Go over the lines below, and when one contains the word "MHLRTIWFASMQSLAEMLSDENRALLRVIADTKPDSISALAKTTGQKSGELRRTLKKMSNCGVVELQRGRNHLRPVAKAVEFRIVILDSG", copy it.

++++

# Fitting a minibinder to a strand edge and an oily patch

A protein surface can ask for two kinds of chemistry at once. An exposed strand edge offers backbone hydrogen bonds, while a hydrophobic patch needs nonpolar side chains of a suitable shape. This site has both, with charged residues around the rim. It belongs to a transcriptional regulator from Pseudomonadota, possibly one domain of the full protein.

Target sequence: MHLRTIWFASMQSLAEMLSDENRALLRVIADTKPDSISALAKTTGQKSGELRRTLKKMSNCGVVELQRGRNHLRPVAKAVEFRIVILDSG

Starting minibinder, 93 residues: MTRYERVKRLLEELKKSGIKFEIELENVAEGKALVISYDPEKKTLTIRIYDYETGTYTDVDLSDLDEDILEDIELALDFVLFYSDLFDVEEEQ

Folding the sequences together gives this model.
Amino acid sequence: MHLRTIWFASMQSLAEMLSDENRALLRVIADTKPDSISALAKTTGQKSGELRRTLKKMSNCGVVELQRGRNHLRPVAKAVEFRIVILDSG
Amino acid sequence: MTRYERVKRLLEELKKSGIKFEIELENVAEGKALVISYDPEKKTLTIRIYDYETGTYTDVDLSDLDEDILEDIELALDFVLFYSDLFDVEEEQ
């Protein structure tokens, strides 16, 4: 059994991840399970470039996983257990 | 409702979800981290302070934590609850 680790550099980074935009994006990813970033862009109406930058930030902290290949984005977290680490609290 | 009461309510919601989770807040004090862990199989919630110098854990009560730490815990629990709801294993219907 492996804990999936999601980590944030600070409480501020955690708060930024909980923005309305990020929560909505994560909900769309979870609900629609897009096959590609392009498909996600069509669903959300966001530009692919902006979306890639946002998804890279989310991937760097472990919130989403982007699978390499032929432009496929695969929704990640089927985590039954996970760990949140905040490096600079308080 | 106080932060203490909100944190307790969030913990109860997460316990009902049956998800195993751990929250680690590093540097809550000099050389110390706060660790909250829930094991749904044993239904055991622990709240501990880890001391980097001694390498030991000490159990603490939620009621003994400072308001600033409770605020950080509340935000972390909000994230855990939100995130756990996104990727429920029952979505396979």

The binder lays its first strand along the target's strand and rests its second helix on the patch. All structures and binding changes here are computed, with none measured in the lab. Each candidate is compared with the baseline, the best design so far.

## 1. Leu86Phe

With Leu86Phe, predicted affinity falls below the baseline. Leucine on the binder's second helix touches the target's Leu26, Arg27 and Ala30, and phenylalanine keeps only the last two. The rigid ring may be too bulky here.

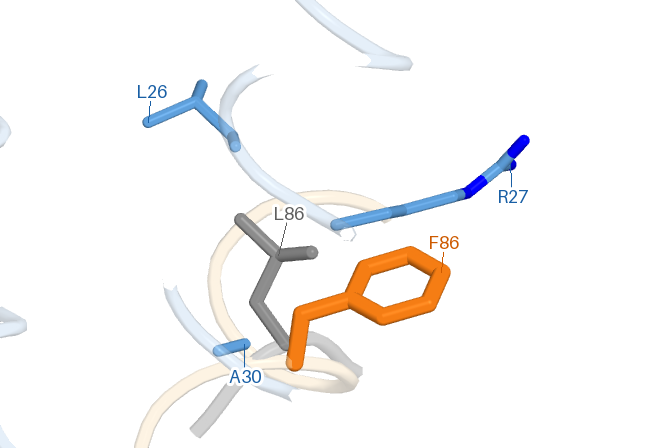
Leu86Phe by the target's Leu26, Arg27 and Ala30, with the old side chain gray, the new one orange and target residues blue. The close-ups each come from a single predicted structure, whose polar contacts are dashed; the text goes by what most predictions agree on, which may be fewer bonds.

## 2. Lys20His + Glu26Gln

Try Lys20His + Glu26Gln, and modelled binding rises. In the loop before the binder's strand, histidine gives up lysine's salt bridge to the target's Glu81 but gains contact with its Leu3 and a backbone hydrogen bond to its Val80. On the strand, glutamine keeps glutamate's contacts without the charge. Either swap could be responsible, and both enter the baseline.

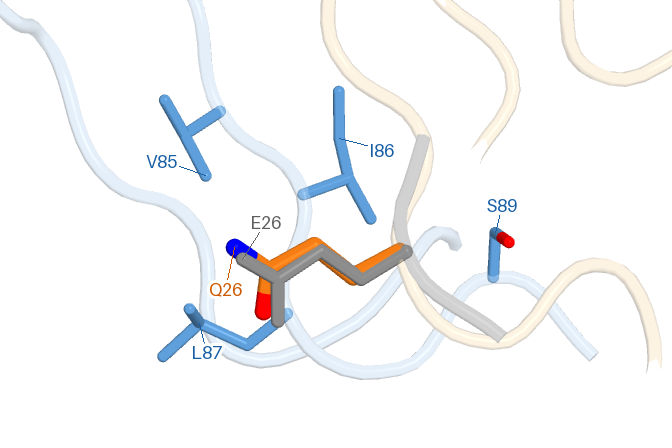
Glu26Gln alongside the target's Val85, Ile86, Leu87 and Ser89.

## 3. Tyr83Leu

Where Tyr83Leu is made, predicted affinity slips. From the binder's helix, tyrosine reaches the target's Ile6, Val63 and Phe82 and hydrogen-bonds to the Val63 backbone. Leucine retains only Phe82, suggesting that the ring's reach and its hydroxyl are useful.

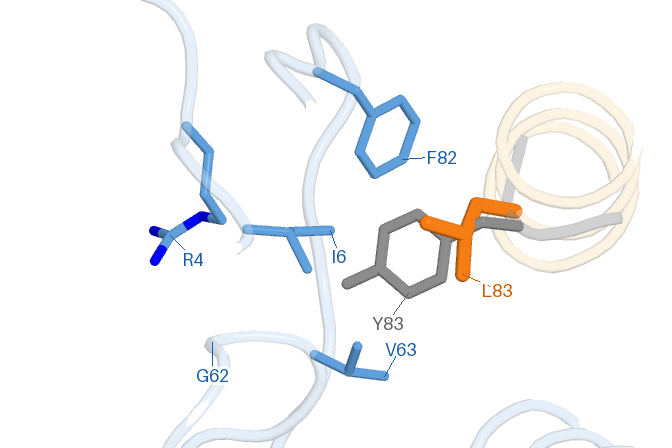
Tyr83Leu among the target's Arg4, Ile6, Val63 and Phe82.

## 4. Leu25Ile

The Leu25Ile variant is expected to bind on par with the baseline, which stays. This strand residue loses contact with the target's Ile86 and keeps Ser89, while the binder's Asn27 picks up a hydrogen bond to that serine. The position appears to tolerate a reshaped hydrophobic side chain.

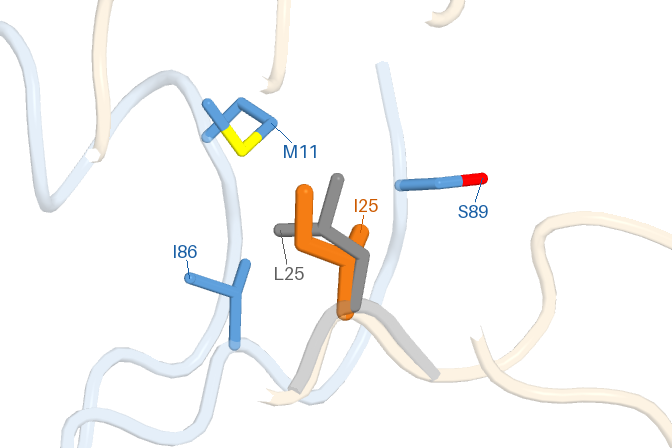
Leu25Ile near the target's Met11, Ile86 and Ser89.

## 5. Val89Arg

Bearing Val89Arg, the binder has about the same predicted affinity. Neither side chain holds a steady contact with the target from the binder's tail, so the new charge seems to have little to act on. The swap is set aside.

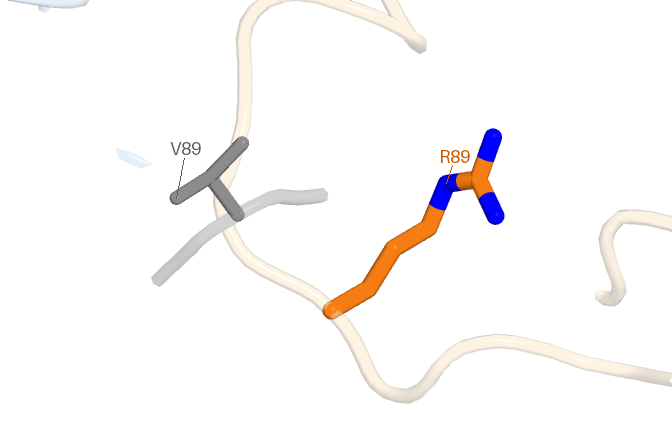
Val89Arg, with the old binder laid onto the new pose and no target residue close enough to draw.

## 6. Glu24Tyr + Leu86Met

++++

EXPECTED OUTPUT »
Target sequence: MHLRTIWFASMQSLAEMLSDENRALLRVIADTKPDSISALAKTTGQKSGELRRTLKKMSNCGVVELQRGRNHLRPVAKAVEFRIVILDSG
Amino acid sequence: MHLRTIWFASMQSLAEMLSDENRALLRVIADTKPDSISALAKTTGQKSGELRRTLKKMSNCGVVELQRGRNHLRPVAKAVEFRIVILDSG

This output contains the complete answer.